[ASSIGNMENT]
Only the lines of the data below from the one with "Every structure and" through the one with "In the first" are wanted. Repeat them exactly.

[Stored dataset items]
▬▬▬▬▬▬

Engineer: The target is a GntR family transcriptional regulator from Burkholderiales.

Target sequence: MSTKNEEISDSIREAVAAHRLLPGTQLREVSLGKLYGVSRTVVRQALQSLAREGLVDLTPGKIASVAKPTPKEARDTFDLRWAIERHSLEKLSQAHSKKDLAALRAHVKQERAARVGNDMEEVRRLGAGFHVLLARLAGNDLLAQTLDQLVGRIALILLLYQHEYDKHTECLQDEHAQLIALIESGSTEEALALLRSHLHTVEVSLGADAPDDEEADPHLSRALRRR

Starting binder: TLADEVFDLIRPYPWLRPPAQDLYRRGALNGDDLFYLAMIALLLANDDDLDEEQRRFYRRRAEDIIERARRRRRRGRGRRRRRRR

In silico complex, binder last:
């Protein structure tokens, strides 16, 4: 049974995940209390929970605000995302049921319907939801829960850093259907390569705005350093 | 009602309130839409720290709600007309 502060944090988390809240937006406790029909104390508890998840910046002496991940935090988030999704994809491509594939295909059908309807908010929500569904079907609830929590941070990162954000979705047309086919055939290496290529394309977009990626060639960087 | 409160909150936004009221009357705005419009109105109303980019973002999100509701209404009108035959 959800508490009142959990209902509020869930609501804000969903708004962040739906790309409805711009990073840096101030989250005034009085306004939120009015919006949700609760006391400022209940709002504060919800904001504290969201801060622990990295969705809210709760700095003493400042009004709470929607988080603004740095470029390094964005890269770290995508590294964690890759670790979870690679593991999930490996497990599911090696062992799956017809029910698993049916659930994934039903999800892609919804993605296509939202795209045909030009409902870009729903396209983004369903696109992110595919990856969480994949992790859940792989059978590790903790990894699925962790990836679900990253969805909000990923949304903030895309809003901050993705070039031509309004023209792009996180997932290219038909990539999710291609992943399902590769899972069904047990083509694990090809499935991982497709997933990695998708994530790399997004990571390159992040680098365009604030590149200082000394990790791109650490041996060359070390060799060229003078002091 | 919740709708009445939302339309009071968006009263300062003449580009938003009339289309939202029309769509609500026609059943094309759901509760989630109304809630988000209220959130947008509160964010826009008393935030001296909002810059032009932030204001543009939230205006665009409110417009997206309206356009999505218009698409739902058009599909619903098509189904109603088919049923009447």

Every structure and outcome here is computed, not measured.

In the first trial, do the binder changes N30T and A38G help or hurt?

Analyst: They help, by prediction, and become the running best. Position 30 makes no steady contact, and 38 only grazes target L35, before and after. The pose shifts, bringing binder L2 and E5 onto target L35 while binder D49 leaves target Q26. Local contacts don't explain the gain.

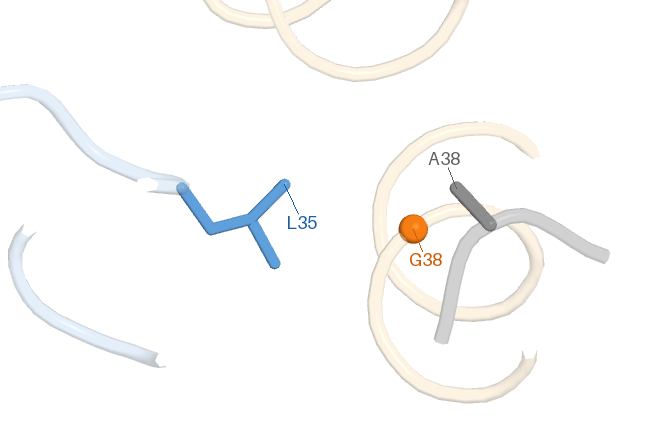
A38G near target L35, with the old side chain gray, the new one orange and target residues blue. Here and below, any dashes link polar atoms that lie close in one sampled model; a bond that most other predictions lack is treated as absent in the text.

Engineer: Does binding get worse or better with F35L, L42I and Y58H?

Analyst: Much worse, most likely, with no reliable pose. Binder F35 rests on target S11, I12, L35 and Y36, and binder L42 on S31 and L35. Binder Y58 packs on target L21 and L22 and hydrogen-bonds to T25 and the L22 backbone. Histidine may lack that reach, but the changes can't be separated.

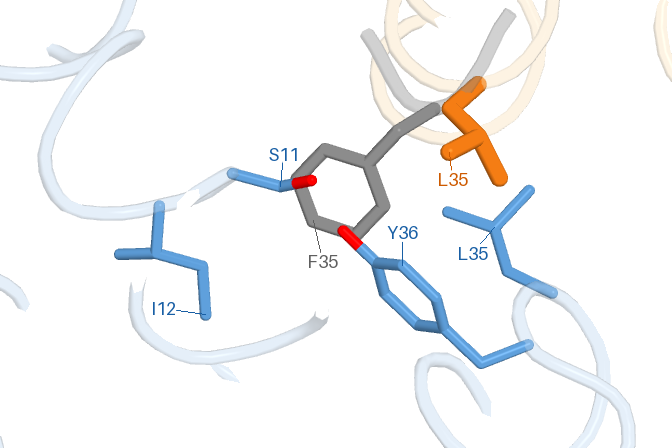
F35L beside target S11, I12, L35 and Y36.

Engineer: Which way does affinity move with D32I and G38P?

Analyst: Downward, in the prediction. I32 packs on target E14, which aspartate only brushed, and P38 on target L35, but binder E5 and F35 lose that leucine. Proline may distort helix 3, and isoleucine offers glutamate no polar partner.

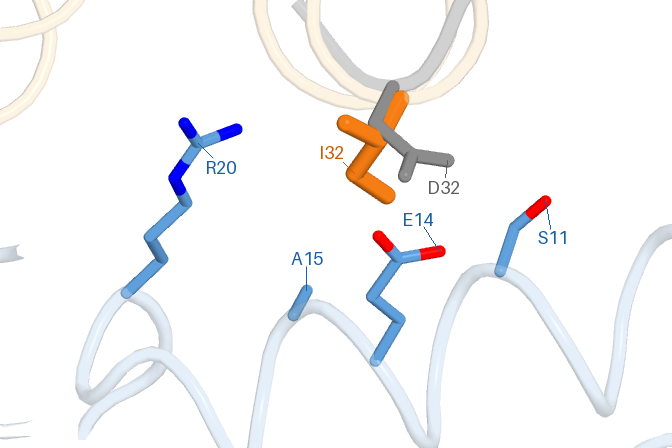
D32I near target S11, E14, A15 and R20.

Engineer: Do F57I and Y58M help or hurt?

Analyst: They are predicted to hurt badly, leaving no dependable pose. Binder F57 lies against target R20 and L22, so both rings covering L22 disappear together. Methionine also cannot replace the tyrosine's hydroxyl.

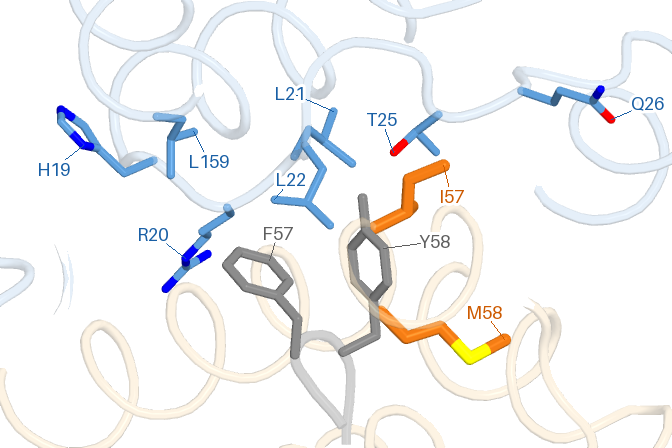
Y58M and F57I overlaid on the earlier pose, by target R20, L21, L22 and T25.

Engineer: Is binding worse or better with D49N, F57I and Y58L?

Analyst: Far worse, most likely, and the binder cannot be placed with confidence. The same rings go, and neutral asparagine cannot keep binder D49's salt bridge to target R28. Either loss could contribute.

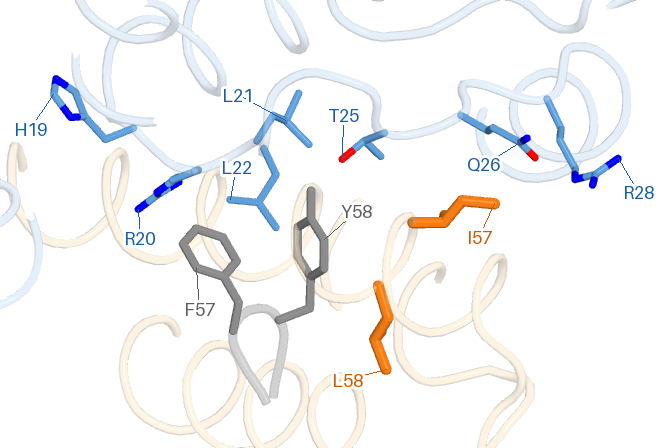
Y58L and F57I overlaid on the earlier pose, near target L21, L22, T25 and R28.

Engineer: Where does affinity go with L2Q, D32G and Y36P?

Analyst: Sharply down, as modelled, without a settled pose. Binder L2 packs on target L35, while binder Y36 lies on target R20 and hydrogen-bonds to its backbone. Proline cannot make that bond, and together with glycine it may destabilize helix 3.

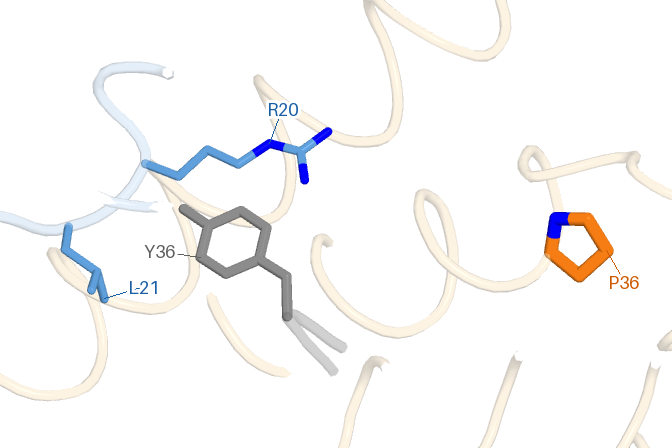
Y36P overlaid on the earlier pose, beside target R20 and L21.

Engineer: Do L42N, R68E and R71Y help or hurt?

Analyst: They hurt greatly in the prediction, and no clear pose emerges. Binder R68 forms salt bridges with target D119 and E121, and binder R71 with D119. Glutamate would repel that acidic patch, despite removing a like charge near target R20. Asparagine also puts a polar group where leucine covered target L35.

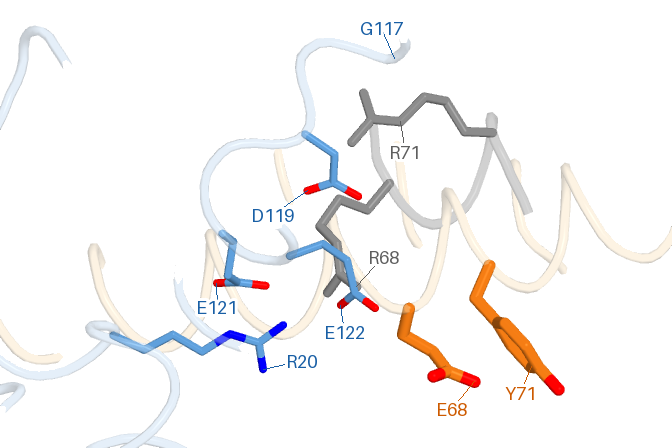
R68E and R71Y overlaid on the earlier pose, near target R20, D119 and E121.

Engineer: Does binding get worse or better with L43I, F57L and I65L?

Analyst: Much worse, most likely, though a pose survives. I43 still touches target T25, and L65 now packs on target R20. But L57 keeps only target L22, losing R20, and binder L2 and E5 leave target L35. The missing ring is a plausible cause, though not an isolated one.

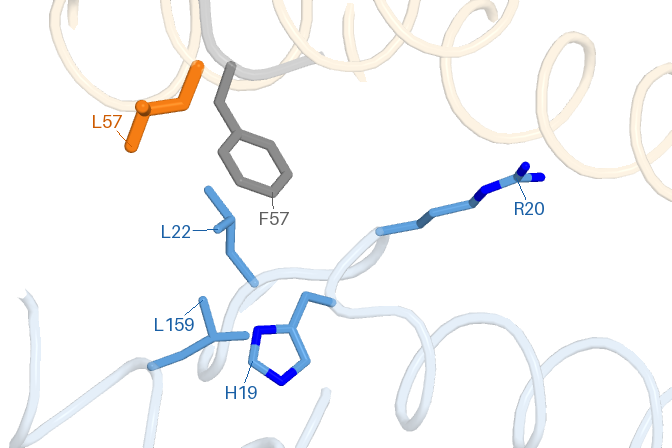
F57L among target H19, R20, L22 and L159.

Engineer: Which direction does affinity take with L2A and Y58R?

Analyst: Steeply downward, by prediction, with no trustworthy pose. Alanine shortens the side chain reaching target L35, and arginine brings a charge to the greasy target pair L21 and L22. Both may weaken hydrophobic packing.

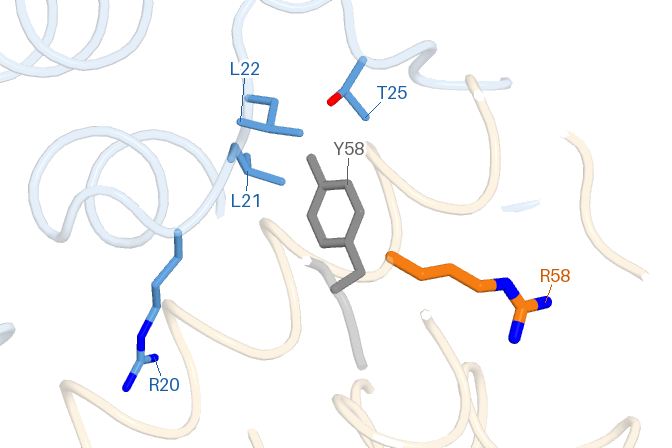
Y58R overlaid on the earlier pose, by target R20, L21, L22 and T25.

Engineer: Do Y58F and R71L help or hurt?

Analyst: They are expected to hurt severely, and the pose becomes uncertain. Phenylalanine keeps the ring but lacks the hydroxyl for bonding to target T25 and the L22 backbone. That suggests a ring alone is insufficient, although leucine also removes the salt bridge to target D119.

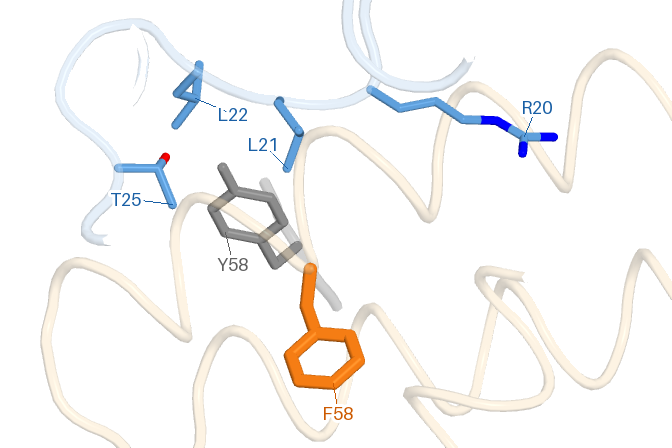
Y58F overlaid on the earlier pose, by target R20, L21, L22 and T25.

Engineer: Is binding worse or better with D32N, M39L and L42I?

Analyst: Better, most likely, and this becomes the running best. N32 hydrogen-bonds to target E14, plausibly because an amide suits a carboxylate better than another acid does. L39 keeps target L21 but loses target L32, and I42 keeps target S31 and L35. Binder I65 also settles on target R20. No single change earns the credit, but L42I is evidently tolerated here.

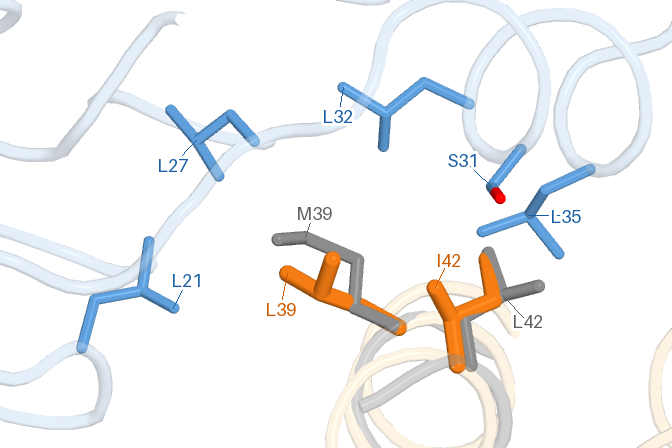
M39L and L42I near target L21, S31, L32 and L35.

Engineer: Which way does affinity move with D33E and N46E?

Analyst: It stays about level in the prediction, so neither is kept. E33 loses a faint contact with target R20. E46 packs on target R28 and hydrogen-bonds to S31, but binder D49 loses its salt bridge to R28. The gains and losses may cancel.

▬▬▬▬▬▬

[RESPONSE TO THIS EXERCISE]
Every structure and outcome here is computed, not measured.

In the first trial, do the binder changes N30T and A38G help or hurt?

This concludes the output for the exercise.